What lines of the data hold the string "domain"? Copy them all.
= Beginning of Section =
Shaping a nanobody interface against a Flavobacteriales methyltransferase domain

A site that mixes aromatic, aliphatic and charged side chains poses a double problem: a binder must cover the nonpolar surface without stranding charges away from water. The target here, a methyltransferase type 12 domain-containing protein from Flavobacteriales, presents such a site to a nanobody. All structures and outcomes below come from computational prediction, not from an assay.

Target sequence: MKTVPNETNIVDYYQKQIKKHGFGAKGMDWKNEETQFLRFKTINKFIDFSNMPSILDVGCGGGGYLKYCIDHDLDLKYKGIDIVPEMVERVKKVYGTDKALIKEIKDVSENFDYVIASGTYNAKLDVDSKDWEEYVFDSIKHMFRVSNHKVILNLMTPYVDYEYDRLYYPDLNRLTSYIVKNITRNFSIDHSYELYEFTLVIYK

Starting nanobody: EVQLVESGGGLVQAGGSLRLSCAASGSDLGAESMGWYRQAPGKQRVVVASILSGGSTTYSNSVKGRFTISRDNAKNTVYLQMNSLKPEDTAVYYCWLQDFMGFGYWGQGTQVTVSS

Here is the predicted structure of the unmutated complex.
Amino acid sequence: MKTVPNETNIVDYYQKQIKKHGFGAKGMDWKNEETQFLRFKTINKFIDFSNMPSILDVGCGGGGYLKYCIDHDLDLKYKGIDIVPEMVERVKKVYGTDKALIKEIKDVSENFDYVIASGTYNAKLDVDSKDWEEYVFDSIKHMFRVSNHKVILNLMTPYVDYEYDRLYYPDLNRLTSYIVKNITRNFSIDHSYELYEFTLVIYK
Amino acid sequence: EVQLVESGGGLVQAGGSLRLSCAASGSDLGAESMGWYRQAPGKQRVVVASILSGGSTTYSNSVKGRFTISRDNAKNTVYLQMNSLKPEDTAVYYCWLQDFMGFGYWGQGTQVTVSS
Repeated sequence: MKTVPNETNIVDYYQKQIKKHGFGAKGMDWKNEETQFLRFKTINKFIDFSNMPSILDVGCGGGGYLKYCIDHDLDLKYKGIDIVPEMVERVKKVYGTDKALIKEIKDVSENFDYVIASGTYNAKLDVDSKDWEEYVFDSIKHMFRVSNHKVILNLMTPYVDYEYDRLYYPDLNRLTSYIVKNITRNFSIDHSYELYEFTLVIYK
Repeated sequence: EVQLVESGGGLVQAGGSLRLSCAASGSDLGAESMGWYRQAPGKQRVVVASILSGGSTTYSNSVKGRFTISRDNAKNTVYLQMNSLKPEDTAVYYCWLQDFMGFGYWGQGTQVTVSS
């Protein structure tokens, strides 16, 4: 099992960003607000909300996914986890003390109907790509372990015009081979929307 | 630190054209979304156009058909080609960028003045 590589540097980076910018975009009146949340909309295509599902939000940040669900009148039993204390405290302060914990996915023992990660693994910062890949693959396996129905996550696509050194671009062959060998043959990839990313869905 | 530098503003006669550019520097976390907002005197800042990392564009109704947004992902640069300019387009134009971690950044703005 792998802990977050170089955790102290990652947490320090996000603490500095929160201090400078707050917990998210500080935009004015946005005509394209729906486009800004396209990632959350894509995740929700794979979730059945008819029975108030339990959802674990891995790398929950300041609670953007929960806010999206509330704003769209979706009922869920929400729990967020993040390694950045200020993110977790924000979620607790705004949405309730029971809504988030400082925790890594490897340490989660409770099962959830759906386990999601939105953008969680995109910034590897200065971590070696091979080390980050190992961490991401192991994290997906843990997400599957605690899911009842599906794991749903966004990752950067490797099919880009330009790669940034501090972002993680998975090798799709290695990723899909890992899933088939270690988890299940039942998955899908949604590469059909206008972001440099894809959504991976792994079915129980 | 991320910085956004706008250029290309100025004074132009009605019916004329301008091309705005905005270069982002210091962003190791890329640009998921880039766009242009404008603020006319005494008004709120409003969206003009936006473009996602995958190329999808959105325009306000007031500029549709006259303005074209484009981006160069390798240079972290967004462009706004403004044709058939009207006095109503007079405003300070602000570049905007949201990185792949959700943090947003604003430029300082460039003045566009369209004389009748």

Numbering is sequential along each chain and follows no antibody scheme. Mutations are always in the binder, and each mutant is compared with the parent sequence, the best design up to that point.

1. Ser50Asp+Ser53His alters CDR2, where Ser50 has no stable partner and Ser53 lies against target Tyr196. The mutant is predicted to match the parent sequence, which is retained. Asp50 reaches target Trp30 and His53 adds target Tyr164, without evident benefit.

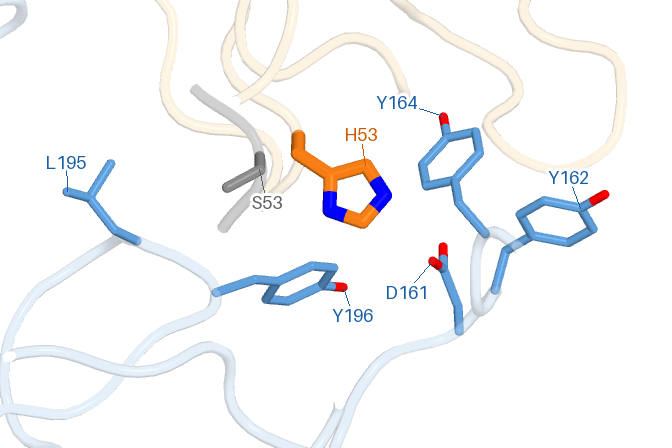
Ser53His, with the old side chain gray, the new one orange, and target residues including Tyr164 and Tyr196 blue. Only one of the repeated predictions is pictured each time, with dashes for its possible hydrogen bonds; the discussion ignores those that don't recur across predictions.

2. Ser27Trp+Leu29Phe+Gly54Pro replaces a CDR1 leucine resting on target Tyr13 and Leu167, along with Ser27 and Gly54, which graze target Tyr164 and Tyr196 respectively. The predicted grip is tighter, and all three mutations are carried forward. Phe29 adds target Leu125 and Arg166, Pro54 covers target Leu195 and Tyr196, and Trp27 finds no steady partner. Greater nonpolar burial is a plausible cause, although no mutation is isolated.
= End of Section =
Your solution »
Shaping a nanobody interface against a Flavobacteriales methyltransferase domain
A site that mixes aromatic, aliphatic and charged side chains poses a double problem: a binder must cover the nonpolar surface without stranding charges away from water. The target here, a methyltransferase type 12 domain-containing protein from Flavobacteriales, presents such a site to a nanobody. All structures and outcomes below come from computational prediction, not from an assay.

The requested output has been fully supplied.